- _Work required_
Exclude the pictures, then quote exactly the lines from the one holding "Would N31→G/P109→N bind" through the last line of the records.

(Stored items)
^^^^^^^^^^^^^^^^
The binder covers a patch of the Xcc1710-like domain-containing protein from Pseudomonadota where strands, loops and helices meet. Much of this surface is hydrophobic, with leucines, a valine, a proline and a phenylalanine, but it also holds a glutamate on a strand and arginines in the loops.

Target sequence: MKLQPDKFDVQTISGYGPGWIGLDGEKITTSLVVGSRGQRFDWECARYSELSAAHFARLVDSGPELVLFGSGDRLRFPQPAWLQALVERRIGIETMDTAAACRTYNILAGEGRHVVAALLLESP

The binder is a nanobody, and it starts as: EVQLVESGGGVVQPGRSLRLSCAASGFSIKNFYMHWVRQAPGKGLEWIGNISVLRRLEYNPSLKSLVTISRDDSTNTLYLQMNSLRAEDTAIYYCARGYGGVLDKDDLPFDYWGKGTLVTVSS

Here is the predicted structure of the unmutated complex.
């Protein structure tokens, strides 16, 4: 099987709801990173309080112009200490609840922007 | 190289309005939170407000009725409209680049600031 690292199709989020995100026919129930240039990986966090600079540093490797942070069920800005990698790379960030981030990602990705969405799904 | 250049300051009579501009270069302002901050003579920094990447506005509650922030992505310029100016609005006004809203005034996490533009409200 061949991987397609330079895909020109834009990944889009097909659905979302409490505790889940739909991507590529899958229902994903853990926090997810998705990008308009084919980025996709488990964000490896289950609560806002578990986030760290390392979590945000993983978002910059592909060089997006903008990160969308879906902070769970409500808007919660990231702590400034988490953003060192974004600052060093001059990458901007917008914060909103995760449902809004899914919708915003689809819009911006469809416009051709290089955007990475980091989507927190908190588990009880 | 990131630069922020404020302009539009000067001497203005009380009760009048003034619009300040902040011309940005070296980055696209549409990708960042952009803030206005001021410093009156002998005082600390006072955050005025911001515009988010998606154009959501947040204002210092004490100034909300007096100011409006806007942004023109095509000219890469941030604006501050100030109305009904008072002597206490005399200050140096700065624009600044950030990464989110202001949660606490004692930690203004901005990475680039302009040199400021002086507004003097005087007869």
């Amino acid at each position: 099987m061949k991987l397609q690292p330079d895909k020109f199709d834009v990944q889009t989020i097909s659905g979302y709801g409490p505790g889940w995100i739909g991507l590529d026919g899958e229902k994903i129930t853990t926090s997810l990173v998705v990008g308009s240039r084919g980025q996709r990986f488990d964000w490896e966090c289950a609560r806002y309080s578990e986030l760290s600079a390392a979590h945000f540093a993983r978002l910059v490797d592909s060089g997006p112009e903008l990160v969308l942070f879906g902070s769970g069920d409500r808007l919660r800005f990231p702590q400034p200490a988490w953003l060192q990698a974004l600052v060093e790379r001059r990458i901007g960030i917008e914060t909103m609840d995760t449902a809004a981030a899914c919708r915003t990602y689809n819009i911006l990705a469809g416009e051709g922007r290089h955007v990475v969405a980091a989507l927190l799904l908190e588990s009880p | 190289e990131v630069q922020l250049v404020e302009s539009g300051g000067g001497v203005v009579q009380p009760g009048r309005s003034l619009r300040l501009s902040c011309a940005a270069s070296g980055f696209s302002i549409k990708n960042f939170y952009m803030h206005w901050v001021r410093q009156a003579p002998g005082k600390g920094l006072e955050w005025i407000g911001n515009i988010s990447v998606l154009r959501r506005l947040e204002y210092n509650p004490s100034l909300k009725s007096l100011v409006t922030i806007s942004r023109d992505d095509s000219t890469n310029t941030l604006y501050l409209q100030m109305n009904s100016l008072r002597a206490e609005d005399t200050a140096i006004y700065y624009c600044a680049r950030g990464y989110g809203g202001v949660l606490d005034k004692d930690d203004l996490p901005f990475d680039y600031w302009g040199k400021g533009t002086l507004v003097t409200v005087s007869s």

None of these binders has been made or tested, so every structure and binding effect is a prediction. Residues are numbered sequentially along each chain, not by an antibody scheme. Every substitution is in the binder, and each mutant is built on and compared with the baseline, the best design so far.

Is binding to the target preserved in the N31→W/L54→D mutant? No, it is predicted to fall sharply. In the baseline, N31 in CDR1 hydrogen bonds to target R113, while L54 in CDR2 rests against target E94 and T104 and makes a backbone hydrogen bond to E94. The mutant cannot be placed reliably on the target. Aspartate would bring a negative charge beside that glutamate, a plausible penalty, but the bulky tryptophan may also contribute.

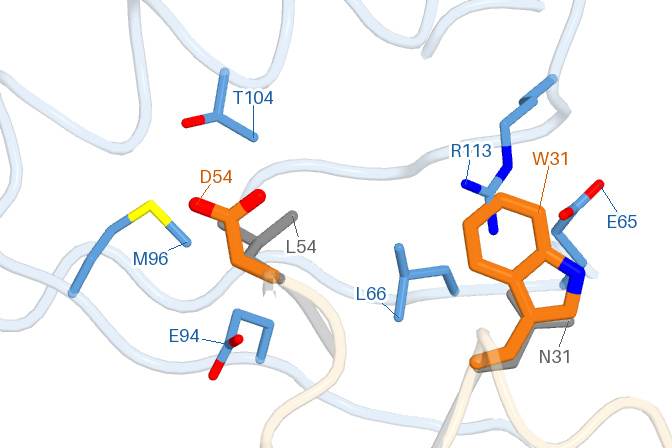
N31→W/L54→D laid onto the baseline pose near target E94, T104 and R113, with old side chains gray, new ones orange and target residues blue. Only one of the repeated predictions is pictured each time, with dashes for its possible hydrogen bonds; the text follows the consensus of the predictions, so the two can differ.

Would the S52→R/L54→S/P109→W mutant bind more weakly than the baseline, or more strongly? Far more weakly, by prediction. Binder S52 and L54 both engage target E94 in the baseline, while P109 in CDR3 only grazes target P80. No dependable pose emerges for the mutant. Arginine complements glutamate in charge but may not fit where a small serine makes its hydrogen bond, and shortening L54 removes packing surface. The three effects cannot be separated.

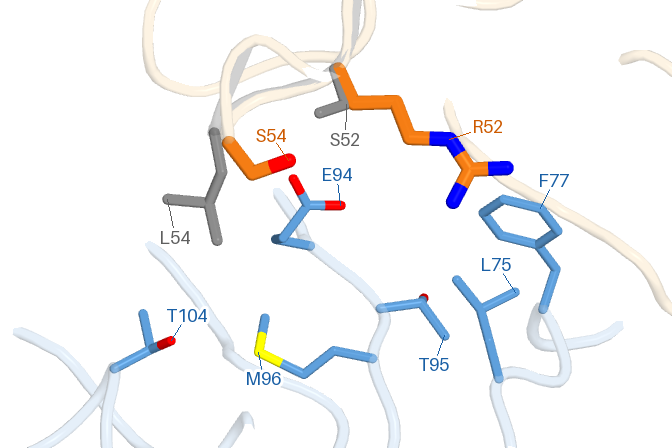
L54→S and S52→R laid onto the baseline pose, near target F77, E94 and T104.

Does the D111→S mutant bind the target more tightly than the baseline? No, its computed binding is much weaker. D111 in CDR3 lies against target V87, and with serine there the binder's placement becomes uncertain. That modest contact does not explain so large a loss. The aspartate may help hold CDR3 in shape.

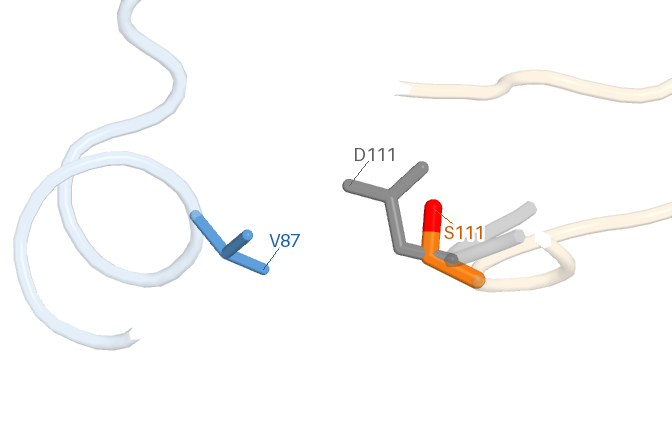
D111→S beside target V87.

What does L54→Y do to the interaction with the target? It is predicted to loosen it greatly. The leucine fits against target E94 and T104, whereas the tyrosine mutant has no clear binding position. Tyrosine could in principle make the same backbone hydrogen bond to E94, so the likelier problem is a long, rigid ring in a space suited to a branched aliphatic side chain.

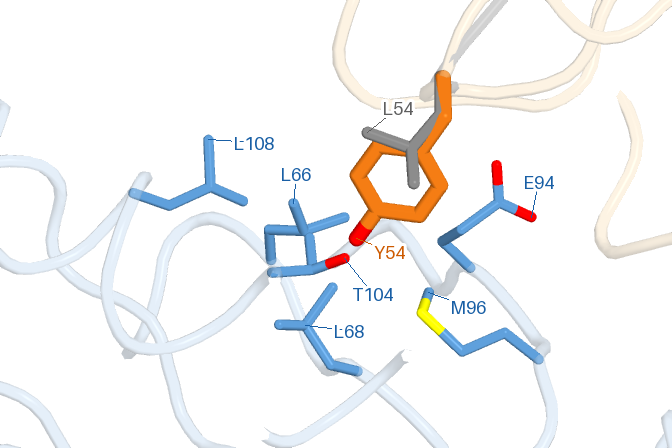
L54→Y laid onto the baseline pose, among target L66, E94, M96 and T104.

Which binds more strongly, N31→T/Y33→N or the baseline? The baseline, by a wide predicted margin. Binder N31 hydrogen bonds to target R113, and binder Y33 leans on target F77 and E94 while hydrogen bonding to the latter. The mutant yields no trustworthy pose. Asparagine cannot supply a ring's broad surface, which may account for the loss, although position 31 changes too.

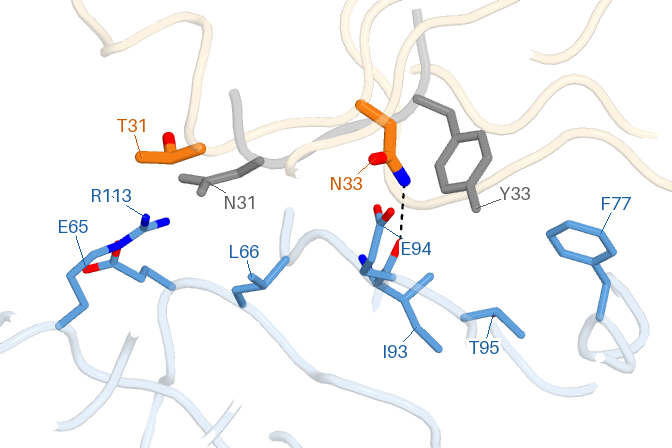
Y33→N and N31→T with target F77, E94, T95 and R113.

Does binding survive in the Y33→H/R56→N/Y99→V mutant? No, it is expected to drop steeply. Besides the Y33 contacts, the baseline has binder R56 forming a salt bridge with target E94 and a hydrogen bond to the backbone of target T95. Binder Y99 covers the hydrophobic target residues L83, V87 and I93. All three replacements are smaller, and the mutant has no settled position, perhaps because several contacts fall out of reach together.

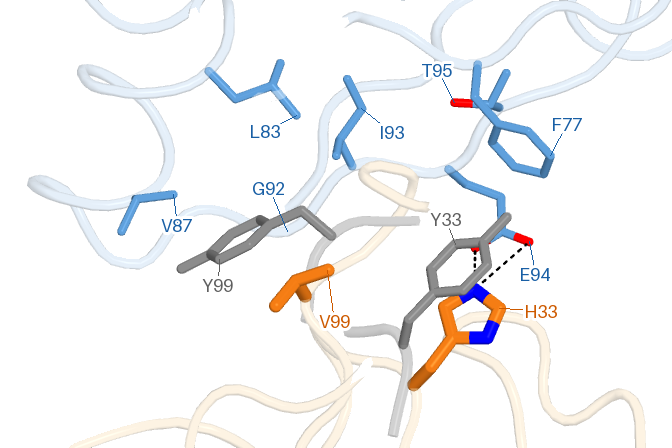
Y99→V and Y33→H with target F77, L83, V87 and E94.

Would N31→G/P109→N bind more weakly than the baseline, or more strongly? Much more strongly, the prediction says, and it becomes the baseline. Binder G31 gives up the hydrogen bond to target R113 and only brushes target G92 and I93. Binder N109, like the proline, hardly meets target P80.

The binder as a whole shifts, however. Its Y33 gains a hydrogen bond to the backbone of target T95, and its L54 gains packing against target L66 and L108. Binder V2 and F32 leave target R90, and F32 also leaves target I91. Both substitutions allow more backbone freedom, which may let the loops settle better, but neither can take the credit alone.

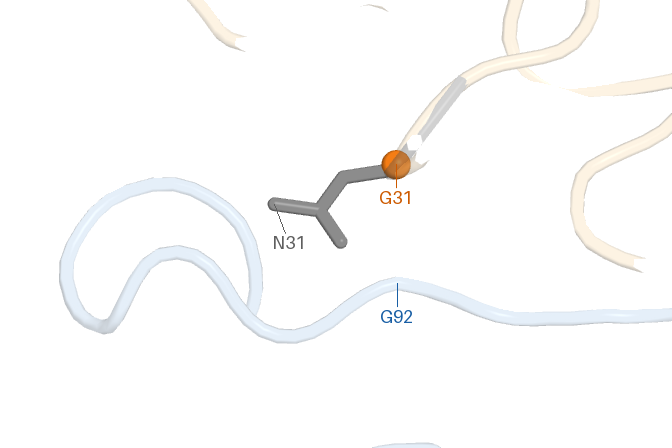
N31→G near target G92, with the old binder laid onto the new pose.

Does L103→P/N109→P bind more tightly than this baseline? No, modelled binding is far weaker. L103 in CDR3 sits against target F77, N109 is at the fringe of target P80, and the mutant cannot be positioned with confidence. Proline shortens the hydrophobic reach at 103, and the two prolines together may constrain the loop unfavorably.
^^^^^^^^^^^^^^^^
- _Response area_
Would N31→G/P109→N bind more weakly than the baseline, or more strongly? Much more strongly, the prediction says, and it becomes the baseline. Binder G31 gives up the hydrogen bond to target R113 and only brushes target G92 and I93. Binder N109, like the proline, hardly meets target P80.

The binder as a whole shifts, however. Its Y33 gains a hydrogen bond to the backbone of target T95, and its L54 gains packing against target L66 and L108. Binder V2 and F32 leave target R90, and F32 also leaves target I91. Both substitutions allow more backbone freedom, which may let the loops settle better, but neither can take the credit alone.

N31→G near target G92, with the old binder laid onto the new pose.

Does L103→P/N109→P bind more tightly than this baseline? No, modelled binding is far weaker. L103 in CDR3 sits against target F77, N109 is at the fringe of target P80, and the mutant cannot be positioned with confidence. Proline shortens the hydrophobic reach at 103, and the two prolines together may constrain the loop unfavorably.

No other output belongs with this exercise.